Real Estate Tools Rights Of First Refusal

What is a right of first refusal?

A right of first refusal is the conditional right to acquire property, depending on the owner’s willingness to sell. The holder of the right merely has the preference to purchase the property over other purchasers if the owner of the property elects to sell the property. For example, the most common use of a right of first refusal is where a landlord incorporates it into a lease, giving the tenant the right to purchase the property at the same price, terms and conditions as a third party’s offer.

Not An OptionYet.

The right is not an option to purchase since the right holder does not have an absolute right to buy the property at a set time for a set price. If the owner decides to hold the property, the right holder cannot force the owner to sell the property.

The right does not become an option to purchase until the owner of the property voluntarily decides to sell the property and accepts a bona fide offer to purchase it from a third party. At that time, the price, terms and conditions are set by the bona fide offer received from the third party. It is at this time that the right holder has a form of option to purchase the property.

Matching Terms.

The right does not allow the right holder to buy the property at a lesser amount or on different terms and conditions. Basically, the right holder must match the competing offer. However, if the right holder matches the competing offer, the right holder has preference and will be first in line to purchase the property.

The right is also enforceable against third persons entering into a contract to buy the property with notice of the holder’s right.

What Should The Right of First Refusal Say?

When inserting a right of first refusal in a lease, the parties should include the following terms:

1. The Landlord will give notice to the tenant of the exact and complete terms of any proposed sale and will give a copy of the offer and any counter-offers signed by both the landlord and the prospective purchaser. [Landlords, make sure that your prospective purchaser knows that your proposed sale is subject to a right of first refusal!].

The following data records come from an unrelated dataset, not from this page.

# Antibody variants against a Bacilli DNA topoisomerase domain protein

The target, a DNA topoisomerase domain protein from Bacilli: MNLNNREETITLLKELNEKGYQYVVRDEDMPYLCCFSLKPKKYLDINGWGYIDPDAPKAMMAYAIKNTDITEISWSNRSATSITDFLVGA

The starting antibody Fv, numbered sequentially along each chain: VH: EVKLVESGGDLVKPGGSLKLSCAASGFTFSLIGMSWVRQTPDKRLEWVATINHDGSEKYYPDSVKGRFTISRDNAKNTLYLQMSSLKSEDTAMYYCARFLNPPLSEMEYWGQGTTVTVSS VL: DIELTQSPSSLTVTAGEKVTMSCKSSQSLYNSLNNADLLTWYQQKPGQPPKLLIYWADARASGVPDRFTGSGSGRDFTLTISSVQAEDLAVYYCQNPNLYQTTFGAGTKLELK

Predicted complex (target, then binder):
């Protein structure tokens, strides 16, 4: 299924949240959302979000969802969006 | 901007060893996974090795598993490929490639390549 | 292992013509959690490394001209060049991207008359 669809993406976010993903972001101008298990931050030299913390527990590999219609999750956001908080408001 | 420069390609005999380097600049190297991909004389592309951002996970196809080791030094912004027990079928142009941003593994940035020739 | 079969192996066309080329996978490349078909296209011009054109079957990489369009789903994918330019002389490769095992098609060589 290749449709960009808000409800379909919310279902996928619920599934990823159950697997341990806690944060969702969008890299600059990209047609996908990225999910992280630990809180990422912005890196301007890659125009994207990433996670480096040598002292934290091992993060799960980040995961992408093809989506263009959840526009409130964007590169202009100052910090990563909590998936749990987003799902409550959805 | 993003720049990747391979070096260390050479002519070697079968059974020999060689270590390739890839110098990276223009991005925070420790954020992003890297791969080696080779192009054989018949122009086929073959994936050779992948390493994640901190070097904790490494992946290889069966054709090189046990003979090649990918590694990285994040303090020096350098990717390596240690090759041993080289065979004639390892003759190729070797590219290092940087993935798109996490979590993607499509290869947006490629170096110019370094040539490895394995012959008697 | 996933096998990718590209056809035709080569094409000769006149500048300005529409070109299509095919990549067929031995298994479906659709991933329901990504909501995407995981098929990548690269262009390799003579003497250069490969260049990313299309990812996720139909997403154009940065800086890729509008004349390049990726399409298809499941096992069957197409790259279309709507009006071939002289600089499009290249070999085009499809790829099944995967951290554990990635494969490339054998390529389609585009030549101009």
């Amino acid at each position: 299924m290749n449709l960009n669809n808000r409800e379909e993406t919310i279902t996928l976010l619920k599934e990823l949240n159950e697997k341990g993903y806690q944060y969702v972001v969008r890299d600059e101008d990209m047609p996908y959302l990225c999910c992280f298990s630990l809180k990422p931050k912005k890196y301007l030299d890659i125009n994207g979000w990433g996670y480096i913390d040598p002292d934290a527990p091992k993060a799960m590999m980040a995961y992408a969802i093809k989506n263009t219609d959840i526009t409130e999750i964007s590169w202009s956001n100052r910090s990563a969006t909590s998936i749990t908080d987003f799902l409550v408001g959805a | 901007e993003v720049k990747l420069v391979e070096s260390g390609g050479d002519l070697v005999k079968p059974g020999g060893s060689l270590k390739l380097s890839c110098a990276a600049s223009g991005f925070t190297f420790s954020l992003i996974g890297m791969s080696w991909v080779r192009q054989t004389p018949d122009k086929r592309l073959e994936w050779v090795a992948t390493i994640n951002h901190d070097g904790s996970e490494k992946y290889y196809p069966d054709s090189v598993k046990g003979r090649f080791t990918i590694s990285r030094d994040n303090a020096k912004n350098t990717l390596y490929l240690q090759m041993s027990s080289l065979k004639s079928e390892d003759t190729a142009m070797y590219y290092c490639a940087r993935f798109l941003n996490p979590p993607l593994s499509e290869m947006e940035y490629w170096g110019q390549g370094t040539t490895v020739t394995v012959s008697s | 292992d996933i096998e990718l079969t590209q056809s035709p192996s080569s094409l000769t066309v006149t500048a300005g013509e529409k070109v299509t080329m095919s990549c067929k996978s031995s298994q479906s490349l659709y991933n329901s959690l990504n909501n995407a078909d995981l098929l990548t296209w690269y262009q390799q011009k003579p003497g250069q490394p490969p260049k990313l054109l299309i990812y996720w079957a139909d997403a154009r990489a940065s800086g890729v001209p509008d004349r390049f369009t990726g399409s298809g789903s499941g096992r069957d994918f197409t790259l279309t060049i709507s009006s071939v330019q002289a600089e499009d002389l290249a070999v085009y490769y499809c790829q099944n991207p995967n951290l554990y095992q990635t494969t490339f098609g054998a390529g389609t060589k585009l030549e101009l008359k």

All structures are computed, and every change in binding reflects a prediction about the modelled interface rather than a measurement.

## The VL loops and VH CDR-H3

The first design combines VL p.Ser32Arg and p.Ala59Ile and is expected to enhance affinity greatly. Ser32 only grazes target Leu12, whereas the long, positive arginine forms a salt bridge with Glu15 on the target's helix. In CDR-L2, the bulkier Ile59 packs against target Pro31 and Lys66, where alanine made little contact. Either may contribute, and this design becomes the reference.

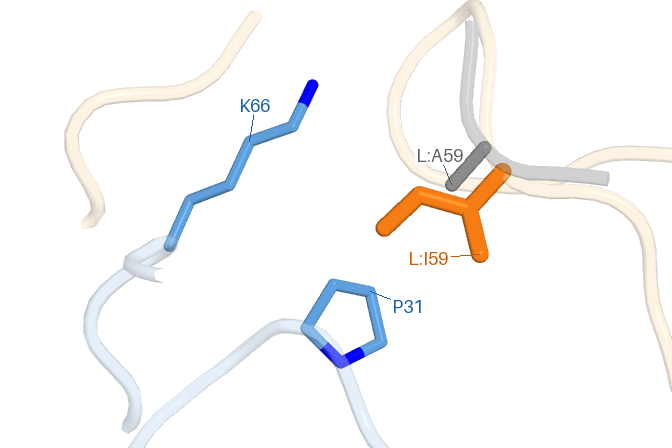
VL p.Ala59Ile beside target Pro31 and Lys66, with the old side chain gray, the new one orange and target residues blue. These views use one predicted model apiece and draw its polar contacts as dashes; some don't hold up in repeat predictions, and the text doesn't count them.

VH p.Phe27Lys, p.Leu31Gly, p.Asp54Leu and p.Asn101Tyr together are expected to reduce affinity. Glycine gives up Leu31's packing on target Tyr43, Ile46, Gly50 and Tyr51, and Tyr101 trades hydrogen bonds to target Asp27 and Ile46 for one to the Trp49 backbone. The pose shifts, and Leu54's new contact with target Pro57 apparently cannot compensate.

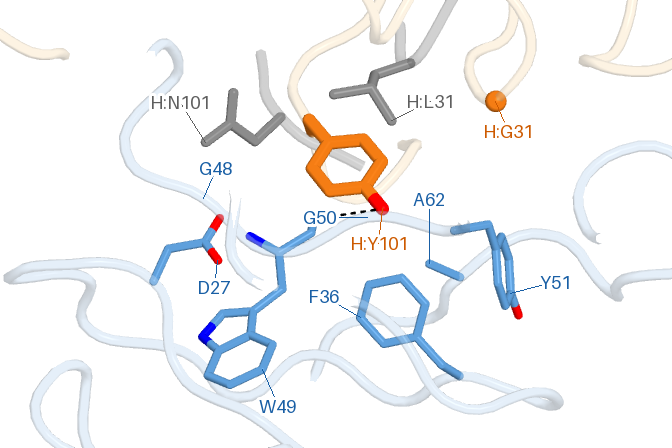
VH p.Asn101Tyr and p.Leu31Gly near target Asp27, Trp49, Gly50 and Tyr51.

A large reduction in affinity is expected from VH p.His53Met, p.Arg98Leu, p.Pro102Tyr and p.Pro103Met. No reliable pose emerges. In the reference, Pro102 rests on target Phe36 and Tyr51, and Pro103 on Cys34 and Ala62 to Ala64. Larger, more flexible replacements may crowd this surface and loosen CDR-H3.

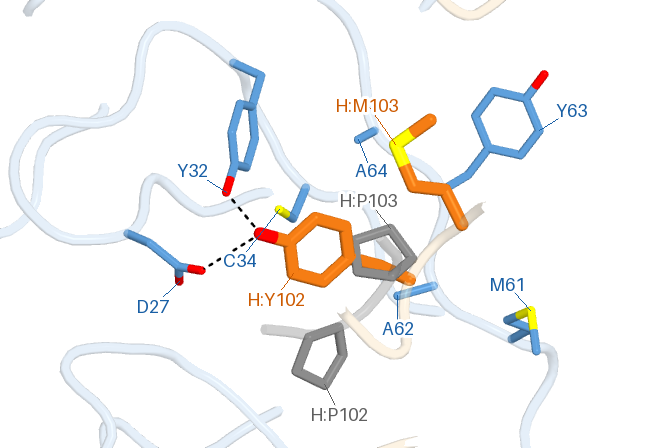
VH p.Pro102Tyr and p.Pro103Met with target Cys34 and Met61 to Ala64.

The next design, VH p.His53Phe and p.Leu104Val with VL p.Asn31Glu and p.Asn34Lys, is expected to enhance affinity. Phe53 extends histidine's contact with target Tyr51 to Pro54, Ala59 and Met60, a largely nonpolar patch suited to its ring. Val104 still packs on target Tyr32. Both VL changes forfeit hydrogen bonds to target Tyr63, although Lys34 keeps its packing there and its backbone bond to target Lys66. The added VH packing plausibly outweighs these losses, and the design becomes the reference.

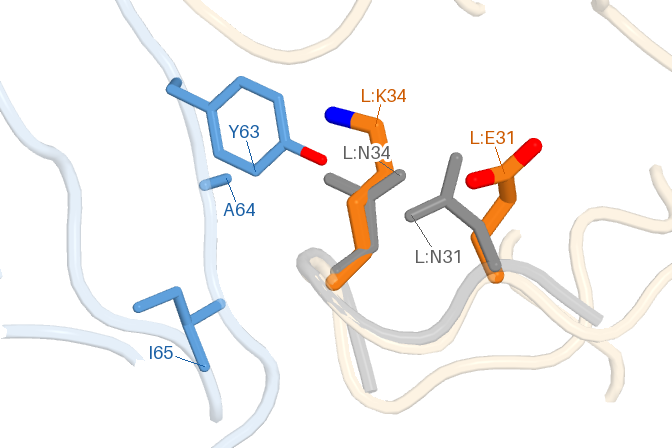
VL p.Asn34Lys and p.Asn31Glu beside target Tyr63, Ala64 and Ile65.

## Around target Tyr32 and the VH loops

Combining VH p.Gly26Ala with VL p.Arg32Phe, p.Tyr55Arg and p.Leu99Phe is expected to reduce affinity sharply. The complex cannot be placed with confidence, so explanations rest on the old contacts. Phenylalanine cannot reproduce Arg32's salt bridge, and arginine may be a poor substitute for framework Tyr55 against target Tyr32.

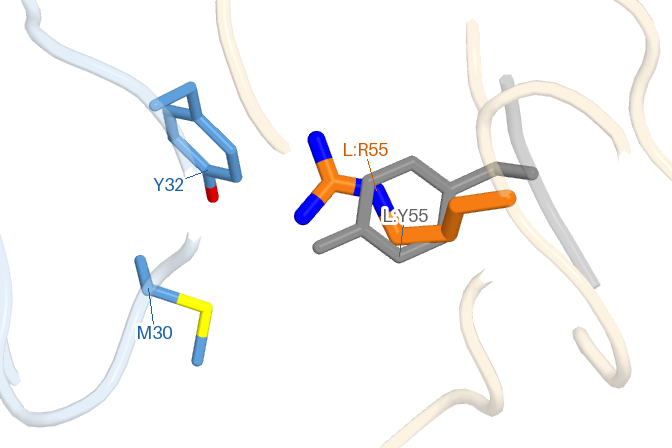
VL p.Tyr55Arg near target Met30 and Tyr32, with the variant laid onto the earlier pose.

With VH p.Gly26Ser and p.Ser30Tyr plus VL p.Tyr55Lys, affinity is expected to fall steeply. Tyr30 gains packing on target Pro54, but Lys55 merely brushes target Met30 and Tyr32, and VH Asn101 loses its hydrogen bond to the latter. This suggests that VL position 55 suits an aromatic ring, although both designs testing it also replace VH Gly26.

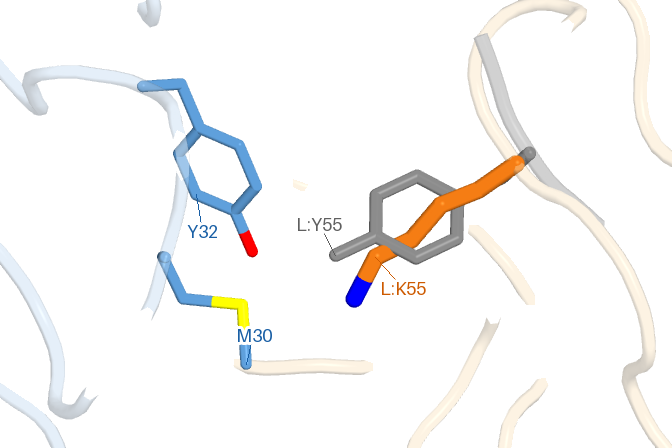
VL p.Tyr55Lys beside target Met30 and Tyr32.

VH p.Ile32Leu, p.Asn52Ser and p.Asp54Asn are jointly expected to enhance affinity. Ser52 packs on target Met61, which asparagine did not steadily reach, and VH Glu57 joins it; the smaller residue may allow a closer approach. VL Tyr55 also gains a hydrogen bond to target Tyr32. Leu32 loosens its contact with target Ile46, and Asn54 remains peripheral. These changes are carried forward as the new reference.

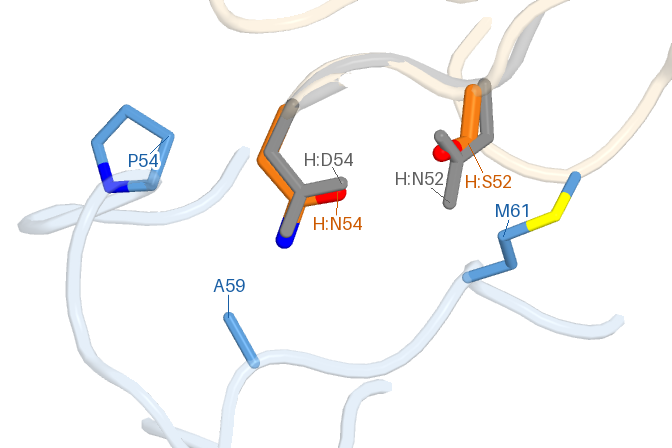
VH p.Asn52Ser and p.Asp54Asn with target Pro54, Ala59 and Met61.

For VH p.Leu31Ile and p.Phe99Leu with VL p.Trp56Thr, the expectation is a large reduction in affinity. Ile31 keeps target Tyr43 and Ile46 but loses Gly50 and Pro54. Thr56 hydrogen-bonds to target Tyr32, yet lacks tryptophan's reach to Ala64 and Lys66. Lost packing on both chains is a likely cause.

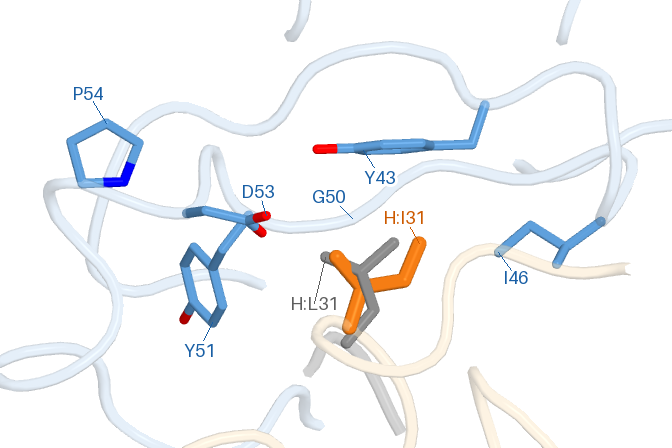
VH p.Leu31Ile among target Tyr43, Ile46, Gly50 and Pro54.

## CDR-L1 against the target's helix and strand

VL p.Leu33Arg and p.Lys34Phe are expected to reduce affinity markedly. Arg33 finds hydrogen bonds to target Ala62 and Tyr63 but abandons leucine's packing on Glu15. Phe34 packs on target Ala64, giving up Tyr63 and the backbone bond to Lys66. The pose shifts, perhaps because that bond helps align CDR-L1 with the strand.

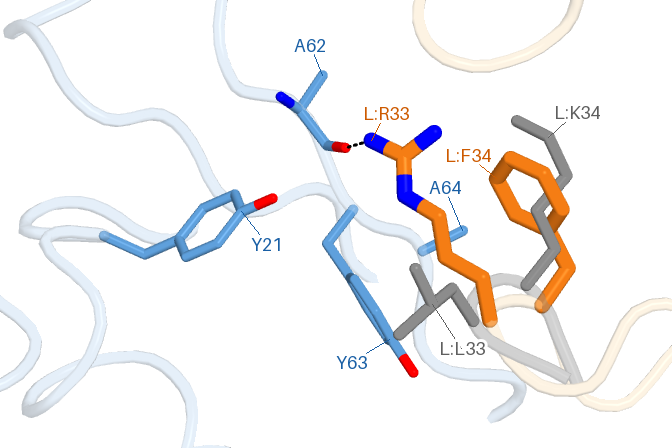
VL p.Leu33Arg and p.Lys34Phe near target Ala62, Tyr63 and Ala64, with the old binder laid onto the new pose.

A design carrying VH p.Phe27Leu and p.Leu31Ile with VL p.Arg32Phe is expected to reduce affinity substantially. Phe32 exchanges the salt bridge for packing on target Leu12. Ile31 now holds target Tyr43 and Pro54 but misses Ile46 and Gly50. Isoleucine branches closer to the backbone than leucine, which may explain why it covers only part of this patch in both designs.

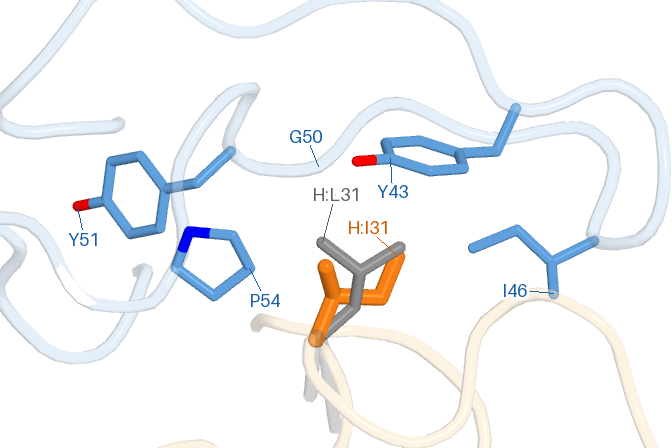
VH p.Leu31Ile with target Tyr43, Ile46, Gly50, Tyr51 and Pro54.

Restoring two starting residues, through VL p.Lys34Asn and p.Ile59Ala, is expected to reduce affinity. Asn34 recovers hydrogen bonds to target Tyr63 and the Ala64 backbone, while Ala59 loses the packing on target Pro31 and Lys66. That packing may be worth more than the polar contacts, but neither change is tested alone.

2. A time limit for the tenant to exercise the right by giving written notice.

3. The ability of the landlord and the prospective purchaser to make changes to the offer within a defined range without the right applying again. For example, the landlord and the prospective purchaser can modify the purchase price or down payment by up to 5% without retriggering the right of first refusal. However, a tenant will want to retain the right if there is a material change to the offer, such as the landlord offering more seller financing

4. A time limit to close the sale before the right is triggered again. For example, if the purchase is not closed within 180 days, then the tenant will once again have a right of first refusal.

In addition, if the original deal falls through, the tenant will want to retain the right of first refusal on subsequent offers.

Limitations to the Right of First Refusal.

The landlord will also want to include limitations on what is considered a bona fide offer. Because transfers may be necessary for estate planning or tax planning purposes, such transfers should be specifically excluded from the right of first refusal. Such exclusions should include property being taken by eminent domain or under threat of condemnation, inter-family or inter-ownership transfers, transfers to a trust created by the landlord, or, if the landlord is a trust, transfers to a trust beneficiary.

A landlord should also consider limiting a tenant’s right to first refusal when the tenant is in default under the lease.

Where Rights of First Refusal Get Tricky.

Rights of first refusal appear simple on their face. However, clever third party buyers, in conjunction with the seller, often create subterfuges intended to prevent the right holder from being able to exercise the right. Some examples of this include inserting conditions in the offer that have no effect on the seller or third party but frustrate the right holder’s use of the property. For example, in one case in which the right holder was a mining company on adjacent land, the seller entered into a contract with a third party buyer which prohibited mining on the property. The court found that condition to have been made in bad faith simply to prevent the right holder from gaining the property.

A Balancing Test.

More commonly, the seller will include the parcel in the sale of a larger parcel and ask the right holder to match the terms for the entire parcel rather than the parcel subject to the right. In some cases courts have barred this tactic. In other cases unique consideration will make it difficult for the right holder to match the offer. For example, an offer may involve exchanging the property for another specific property. Courts try to balance the competing needs of a right holder having to match exactly the terms of the triggering offer versus looking past bad faith conditions in the offer which are only intended to defeat the right of first refusal.